In 2021 you were ranked by 'Forbes' among 100 most powerful female business leaders. What do recognition, visibility, and influence in society mean to you?


Results are attained through joint efforts. It is not that important for me how much the achievements are recognised later, but rather that the team feel they have accomplished something valuable; that it is not my success, but it is our success. Speaking about publicity, I am happy if our story can inspire someone, but certainly it is not an end in itself.


Indeed, it is very much dependent on ourselves how we celebrate and rejoice about our successes, and how we share them with others. I believe it is important to celebrate wins, as we devote too much time and attention to failures.


At times of high tension, a good leader is characterised by psychological resilience and the ability to bounce back from stress and distress rather than professional skills. What about you?


I am lucky to work in an industry that I still find interesting after 20 years, because the automotive industry has so many different processes going on.


In stressful situations, I try to change myself, not others.


What we can change is our own attitude, our own knowledge, our own feelings in a particular situation. Before addressing any matter, first I like to understand what I can influence in this situation. And this circle of influence is something I try to set my focus on.


How do you balance your professional and personal life? Does a woman need to sacrifice her personal life to build a successful career?


When I had my first child, it was very hard for me to take full leave.

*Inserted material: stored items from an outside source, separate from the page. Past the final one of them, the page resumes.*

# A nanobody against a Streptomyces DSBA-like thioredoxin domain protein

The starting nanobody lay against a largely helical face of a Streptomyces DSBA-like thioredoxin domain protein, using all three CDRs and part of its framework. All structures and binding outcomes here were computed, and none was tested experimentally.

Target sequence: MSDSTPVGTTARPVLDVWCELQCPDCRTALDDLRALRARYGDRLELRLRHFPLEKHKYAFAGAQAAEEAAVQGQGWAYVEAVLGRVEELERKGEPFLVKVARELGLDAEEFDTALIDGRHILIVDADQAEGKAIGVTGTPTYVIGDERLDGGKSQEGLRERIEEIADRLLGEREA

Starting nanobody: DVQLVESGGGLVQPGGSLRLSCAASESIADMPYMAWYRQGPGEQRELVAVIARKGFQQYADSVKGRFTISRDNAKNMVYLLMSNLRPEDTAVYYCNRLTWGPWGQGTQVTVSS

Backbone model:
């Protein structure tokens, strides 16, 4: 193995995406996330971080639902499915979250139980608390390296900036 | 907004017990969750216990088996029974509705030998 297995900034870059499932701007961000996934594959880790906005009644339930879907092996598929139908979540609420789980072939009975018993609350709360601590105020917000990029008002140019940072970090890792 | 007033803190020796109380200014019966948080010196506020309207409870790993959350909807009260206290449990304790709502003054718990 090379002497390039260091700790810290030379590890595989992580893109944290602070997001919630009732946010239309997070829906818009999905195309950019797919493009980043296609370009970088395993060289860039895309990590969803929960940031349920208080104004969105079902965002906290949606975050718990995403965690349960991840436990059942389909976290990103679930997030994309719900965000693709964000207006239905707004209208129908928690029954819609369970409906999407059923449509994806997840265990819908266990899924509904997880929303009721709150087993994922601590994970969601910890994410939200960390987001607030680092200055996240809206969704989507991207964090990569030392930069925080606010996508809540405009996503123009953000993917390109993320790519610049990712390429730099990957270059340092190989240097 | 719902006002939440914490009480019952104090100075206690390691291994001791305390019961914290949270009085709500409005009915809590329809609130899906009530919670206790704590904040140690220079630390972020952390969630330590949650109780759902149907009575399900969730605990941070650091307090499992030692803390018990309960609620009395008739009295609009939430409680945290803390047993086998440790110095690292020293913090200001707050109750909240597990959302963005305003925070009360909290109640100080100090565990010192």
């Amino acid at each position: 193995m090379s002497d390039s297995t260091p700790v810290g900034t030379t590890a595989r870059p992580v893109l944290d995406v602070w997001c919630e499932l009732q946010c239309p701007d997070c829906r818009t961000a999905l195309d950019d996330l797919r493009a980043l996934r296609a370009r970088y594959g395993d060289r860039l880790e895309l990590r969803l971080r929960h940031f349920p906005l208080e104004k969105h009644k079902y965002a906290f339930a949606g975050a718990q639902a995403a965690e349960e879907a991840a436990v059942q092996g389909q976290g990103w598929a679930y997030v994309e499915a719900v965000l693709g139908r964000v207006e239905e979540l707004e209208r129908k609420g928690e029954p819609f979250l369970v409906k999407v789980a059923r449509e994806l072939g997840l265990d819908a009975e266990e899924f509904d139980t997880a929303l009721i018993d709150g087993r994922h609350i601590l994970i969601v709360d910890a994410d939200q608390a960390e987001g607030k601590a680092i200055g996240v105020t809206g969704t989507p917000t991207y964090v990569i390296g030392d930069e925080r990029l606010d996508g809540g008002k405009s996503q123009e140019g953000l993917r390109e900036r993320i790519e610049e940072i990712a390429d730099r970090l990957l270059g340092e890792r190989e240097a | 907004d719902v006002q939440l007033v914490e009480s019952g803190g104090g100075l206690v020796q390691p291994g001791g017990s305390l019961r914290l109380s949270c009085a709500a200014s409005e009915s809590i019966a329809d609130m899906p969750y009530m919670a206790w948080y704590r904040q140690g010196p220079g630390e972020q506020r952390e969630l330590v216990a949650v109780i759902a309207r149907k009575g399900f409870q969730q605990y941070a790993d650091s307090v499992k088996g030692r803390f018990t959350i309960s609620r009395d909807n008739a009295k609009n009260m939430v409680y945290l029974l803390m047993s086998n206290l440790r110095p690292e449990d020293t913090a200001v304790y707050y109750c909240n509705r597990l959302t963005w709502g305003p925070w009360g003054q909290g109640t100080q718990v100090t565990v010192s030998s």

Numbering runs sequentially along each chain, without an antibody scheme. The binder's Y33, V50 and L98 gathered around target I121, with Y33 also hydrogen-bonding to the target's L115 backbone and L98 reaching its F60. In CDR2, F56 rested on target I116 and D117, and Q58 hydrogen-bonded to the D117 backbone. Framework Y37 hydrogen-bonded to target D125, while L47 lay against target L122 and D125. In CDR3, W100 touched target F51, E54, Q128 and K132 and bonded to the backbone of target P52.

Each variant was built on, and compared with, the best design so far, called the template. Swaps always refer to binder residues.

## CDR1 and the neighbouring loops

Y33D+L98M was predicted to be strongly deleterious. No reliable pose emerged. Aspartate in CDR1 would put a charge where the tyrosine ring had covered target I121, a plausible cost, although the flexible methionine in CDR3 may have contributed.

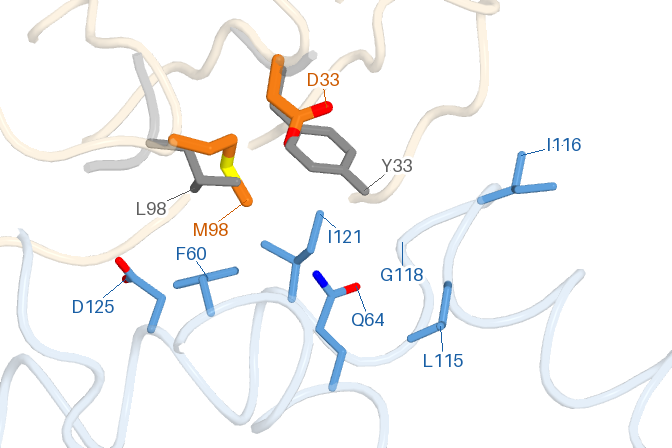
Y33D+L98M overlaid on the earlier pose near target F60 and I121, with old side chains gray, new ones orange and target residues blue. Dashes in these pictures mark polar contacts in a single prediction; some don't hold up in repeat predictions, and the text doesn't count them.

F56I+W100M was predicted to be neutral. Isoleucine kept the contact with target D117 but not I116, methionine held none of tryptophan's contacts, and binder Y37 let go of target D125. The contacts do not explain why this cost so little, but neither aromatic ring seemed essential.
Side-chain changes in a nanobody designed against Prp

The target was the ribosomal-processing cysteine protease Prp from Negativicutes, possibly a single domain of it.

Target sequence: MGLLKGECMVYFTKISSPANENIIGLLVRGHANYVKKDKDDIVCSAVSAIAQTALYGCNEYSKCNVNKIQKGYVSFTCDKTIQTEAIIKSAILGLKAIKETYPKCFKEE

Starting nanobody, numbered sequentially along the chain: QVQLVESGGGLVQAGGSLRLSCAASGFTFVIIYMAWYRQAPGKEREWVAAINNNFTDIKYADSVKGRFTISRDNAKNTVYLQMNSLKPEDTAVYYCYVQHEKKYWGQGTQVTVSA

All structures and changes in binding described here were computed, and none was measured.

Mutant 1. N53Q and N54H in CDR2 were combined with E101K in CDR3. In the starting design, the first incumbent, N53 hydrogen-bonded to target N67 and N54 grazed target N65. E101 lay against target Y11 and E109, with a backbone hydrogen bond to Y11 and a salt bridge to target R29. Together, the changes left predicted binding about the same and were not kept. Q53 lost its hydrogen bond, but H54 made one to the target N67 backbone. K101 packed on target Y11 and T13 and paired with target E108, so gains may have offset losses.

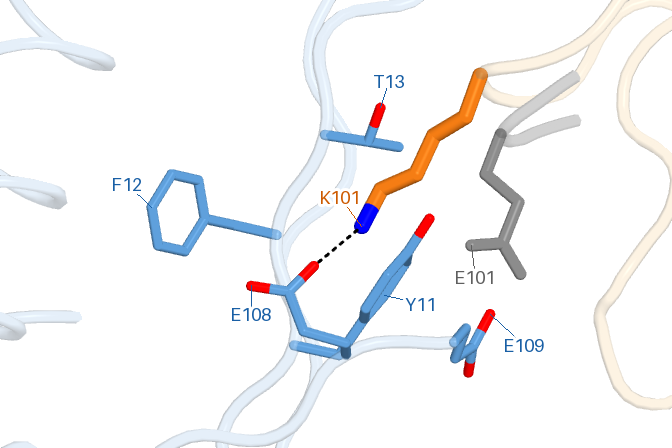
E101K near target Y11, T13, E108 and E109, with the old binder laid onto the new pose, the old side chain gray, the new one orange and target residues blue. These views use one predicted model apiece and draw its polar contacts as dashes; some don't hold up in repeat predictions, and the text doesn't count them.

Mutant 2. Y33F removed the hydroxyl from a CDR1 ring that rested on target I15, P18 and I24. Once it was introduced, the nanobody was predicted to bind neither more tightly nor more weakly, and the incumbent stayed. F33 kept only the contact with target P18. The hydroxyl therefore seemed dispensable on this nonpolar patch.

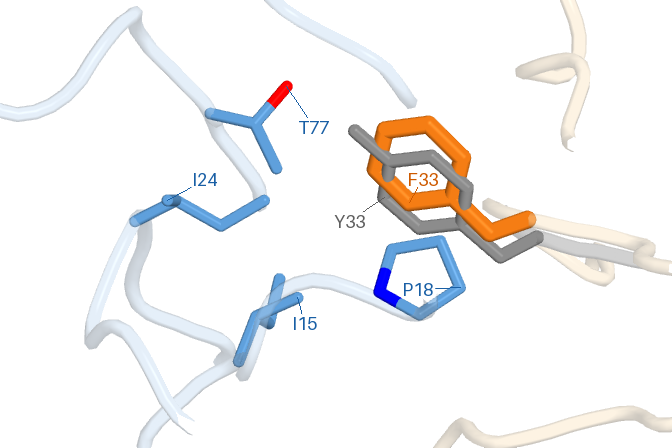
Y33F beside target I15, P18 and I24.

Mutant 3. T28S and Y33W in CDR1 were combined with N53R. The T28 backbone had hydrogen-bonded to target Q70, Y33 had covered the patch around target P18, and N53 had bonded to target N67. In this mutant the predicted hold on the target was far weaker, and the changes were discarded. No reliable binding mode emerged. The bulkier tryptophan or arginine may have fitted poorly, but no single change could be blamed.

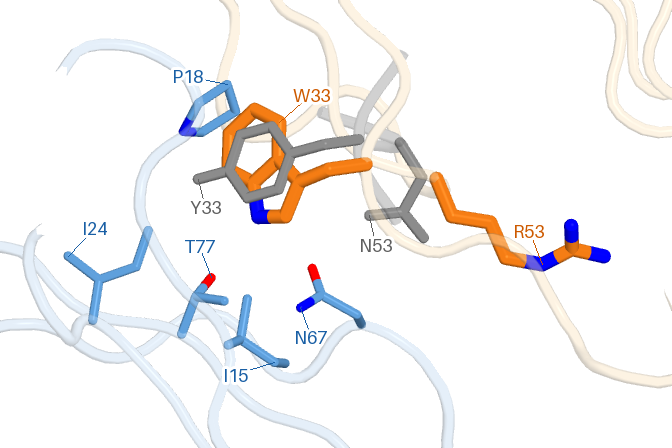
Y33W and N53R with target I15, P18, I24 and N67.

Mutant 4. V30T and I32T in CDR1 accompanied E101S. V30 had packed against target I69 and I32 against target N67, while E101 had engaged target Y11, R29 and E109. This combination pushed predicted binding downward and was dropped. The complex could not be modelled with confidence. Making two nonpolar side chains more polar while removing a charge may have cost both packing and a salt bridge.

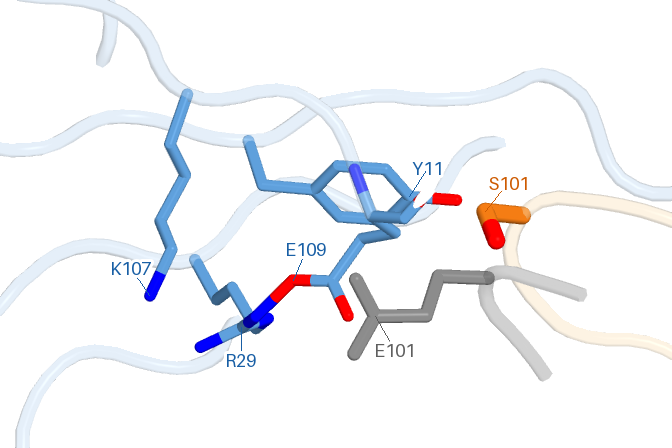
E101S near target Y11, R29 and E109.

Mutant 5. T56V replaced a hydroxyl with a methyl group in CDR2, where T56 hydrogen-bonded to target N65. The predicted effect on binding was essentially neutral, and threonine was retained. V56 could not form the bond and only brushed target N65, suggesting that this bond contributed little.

I kept my job but there was an inner fear, and it was not about losing my position, but rather about being sort of left out. After I had taken my leave and then come back to work, I realised how important this time was for me and my family. And with my second child, I no longer reproached myself, although I had just been offered a promotion.

As an employer, I believe that a company’s manager must support employees also in their daily lives.


It can improve productivity over the long term. We are taking part in the 'Great Place to Work' research and this survey shows how it is important to create an environment where people feel safe, where communication is open about growth and situations of particular pressure, a place where people can speak out freely even when they do not agree.


But overall finding balance in life with everything I want to do is my objective, which will never be fully attained.


It is no secret that music is a key part of your life – 'Verona Opera Festival', as well as popular music. You also play the violin! Do you think hobbies are important to build a successful leader’s career?


Yes, music has been my love since childhood. Both listening and playing. Interests outside of work are like a mental menu, from which we can choose what we want and what we like. It nurtures our inner world. And then we are much more effective in our everyday life.


It is with good reason that big corporations often invite speakers from completely different areas, because it has been scientifically proven that our brain needs to receive different information so that we could remain strong in stressful situations, open for discussions.


I believe that “workaholism”, when you can never find time for something else, is a short-term solution.


What type of car would best suit a female leader?


The best car for us is the one in which we feel safe, for which we have chosen the best design, colour, power and size.



This interview has been prepared in cooperation with the international top executive search firm Pedersen & Partners. Interviewer Ieva Riekstiņa, Consultant at Pedersen & Partners.